XIIe s. En la cited entrad od forment grant cumpaignie, à cameilz [chameaux] ki porterent especes [épices] e or senz numbre, Rois, 271.

XIIIe s. Force de generation, Por l'espece avoir tous jours vive Par renouvelance naïve, la Rose, 7003.

XIVe s. La vertu ymaginative, laquelle reçoi du sens commun les especes des choses sensibles, H. de Mondeville, f° 15. Les diverses espoisses du spasme, H. de Mondeville, ib. f° 66. Une est pour avoir lignée et pour sauver et continuer humaine espece, Oresme, Eth. 254.

XVe s. Et puisque, par bien et par espece de bien et de humilité, vous estes venu en ce pays, vous soyez le bien venu, Froissart, II, III, 46. Luy presente ses deux mil escuz en or, car en auitre espece ne donnoit jamais argent aux gens estrangers, Commines, VI, 2.

XVIe s.

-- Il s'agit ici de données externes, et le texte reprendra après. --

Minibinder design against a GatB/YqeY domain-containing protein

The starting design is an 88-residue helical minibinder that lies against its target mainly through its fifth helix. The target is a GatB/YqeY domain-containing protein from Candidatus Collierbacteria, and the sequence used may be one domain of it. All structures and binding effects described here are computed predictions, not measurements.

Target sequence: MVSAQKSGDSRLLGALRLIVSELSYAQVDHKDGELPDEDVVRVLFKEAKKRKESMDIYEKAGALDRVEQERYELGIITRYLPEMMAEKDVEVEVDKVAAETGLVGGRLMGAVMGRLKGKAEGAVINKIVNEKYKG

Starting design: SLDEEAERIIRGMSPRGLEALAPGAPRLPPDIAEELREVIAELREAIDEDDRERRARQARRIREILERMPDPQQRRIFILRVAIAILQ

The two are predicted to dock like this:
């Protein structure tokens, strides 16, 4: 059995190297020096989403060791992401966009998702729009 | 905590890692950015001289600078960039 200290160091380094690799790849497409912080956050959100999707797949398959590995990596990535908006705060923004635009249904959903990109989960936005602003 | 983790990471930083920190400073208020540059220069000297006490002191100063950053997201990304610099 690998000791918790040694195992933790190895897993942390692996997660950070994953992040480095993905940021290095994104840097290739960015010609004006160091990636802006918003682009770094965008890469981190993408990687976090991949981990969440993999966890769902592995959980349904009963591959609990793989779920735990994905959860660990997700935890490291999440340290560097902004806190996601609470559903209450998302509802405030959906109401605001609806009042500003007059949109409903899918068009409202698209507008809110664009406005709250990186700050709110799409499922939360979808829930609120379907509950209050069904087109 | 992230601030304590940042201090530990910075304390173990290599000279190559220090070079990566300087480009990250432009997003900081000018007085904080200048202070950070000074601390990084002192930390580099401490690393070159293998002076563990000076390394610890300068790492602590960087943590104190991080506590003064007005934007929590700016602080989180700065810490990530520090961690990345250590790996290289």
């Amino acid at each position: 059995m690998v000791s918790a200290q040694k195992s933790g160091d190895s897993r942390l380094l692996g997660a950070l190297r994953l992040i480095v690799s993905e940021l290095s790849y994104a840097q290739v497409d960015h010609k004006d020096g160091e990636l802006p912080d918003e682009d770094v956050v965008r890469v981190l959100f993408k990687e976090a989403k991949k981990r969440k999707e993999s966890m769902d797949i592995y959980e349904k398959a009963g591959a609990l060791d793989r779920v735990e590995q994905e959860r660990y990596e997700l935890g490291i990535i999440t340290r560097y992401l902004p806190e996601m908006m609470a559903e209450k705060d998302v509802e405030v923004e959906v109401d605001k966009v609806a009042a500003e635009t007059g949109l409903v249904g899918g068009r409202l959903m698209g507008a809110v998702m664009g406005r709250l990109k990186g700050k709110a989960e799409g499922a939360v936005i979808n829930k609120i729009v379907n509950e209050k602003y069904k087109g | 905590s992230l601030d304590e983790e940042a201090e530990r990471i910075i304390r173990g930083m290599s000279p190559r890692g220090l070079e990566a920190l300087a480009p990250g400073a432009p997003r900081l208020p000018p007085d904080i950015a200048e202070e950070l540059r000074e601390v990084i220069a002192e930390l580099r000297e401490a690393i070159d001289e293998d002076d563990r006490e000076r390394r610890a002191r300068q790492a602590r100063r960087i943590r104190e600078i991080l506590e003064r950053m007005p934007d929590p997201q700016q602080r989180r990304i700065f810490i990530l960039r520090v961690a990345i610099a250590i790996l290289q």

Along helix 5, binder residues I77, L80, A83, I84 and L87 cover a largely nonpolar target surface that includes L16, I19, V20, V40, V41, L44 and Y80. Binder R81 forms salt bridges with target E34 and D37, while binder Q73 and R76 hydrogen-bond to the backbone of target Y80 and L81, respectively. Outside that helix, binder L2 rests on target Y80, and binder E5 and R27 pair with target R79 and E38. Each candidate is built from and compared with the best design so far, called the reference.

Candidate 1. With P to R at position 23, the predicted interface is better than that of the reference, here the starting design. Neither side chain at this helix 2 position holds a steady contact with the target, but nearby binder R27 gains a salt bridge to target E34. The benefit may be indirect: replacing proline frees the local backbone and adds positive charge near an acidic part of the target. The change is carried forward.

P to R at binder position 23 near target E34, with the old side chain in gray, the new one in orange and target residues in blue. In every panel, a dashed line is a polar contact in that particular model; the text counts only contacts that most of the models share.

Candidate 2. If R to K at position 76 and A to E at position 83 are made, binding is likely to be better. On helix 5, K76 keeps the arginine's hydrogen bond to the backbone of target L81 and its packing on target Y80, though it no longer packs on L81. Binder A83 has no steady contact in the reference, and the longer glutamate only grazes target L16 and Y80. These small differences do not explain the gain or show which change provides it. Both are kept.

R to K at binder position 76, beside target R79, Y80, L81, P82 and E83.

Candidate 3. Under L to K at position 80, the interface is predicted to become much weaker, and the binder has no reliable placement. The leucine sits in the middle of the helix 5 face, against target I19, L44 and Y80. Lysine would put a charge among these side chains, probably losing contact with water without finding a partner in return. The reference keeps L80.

Ainsy, soubz espece d'amitié, Antonius attira Artavasdes, puis le feit lier, Rabelais, Pant. IV, 36. Telle attestation, quand elle est deument faite, est une espece de glorifier Dieu, Calvin, Instit. 289. Ils enseignent de cercher Jesus Christ en l'espece du pain, qu'ils appellent, Calvin, ib. 1103. Ceste espece de magiciens sont reputez estre des bons et secourables, Lanoue, 136. Un sols, demysols, carolus et aultres especes françoyses, Carloix, VI, 8.

ÉTYMOLOGIE

Provenç. especia, specia ; espagn. et portug. especie ; ital. specie ; du latin species, de même radical que spicere, voir (comp. SPECTACLE).